Beginning at the top of the material, repeat each line exactly, and stop once the line with "Folding the sequences" has been written.

(Beginning of The data)

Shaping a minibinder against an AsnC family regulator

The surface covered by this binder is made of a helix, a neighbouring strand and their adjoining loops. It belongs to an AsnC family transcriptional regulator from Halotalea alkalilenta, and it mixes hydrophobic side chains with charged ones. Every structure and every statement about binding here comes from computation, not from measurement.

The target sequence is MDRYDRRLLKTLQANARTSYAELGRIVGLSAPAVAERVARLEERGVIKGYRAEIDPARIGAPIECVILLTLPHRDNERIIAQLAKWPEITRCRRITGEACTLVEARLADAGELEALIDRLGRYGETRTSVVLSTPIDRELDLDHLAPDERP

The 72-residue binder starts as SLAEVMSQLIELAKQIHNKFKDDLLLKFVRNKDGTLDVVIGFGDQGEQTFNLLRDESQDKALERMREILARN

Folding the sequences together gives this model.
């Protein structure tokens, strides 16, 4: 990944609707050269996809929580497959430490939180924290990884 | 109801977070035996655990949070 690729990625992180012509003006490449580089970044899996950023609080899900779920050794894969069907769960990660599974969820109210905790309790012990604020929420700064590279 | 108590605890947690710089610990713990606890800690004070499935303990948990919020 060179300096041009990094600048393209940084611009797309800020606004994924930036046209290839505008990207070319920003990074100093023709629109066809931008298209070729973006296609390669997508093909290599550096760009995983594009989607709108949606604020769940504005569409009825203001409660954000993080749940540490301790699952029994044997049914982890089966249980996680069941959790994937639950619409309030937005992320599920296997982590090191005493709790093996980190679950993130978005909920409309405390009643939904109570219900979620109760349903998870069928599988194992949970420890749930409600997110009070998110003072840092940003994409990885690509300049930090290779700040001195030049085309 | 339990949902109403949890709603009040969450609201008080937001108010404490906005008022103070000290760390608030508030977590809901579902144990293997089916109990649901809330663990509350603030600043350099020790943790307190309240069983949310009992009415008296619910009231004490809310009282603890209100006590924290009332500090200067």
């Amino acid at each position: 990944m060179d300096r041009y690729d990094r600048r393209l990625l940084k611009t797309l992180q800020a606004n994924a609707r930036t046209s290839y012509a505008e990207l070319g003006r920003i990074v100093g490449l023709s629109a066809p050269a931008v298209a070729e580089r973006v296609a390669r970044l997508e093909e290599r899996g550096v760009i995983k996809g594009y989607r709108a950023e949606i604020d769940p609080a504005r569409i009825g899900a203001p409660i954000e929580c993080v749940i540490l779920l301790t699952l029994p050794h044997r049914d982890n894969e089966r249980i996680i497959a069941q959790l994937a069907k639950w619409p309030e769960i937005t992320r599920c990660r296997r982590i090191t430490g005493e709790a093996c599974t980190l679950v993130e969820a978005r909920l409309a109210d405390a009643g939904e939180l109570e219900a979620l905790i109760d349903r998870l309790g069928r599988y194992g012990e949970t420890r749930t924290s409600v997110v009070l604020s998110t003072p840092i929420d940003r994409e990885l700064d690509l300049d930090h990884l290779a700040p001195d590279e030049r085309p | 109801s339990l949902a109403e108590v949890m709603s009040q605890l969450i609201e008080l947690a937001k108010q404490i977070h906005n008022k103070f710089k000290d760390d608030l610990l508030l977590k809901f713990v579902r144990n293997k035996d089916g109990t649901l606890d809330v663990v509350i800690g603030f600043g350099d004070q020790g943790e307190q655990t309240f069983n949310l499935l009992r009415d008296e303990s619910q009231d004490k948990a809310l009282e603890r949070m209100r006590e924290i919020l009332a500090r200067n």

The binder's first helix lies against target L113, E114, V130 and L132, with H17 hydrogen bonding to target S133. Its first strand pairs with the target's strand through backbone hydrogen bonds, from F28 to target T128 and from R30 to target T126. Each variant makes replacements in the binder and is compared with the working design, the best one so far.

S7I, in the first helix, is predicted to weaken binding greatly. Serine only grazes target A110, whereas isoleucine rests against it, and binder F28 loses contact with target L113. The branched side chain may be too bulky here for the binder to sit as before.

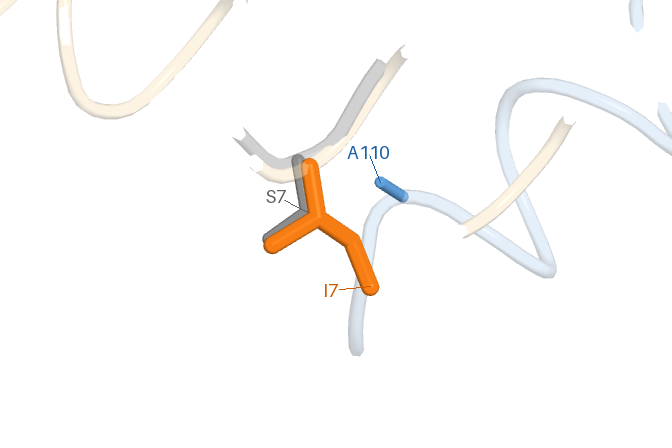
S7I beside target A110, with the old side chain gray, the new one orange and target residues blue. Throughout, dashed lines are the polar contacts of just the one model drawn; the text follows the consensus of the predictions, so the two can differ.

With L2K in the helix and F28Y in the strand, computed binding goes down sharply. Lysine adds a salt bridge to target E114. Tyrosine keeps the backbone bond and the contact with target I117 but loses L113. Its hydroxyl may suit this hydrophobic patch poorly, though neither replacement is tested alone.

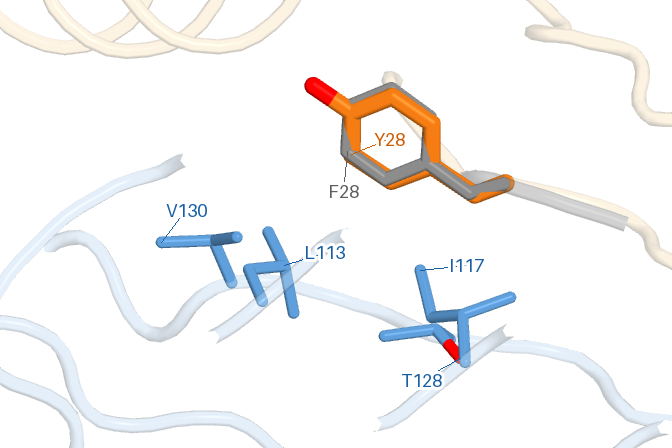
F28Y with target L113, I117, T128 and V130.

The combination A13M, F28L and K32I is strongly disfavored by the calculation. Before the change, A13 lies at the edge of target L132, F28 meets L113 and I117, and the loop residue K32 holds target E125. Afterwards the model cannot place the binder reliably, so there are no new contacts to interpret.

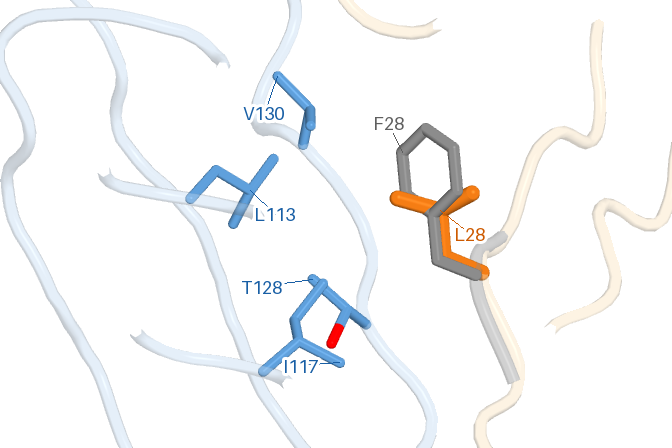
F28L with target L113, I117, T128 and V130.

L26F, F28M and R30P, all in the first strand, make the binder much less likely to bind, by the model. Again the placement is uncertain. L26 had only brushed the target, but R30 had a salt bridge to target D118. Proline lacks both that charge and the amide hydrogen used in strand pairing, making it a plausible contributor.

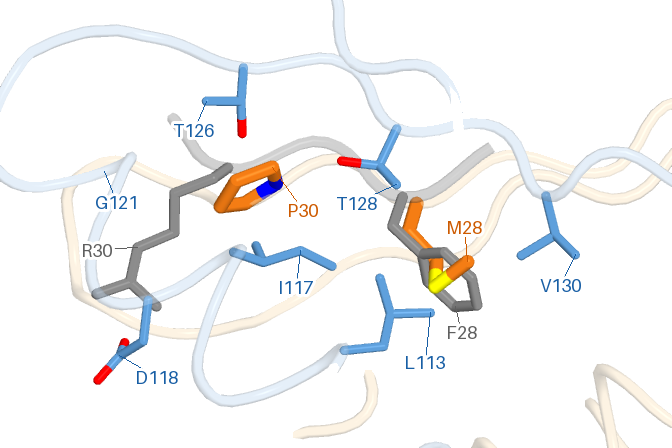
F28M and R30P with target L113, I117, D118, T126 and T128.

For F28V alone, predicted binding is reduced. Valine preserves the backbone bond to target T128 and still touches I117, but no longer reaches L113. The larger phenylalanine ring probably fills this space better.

(End of The data)

§ **Response for this exercise**
Shaping a minibinder against an AsnC family regulator

The surface covered by this binder is made of a helix, a neighbouring strand and their adjoining loops. It belongs to an AsnC family transcriptional regulator from Halotalea alkalilenta, and it mixes hydrophobic side chains with charged ones. Every structure and every statement about binding here comes from computation, not from measurement.

The target sequence is MDRYDRRLLKTLQANARTSYAELGRIVGLSAPAVAERVARLEERGVIKGYRAEIDPARIGAPIECVILLTLPHRDNERIIAQLAKWPEITRCRRITGEACTLVEARLADAGELEALIDRLGRYGETRTSVVLSTPIDRELDLDHLAPDERP

The 72-residue binder starts as SLAEVMSQLIELAKQIHNKFKDDLLLKFVRNKDGTLDVVIGFGDQGEQTFNLLRDESQDKALERMREILARN

Folding the sequences together gives this model.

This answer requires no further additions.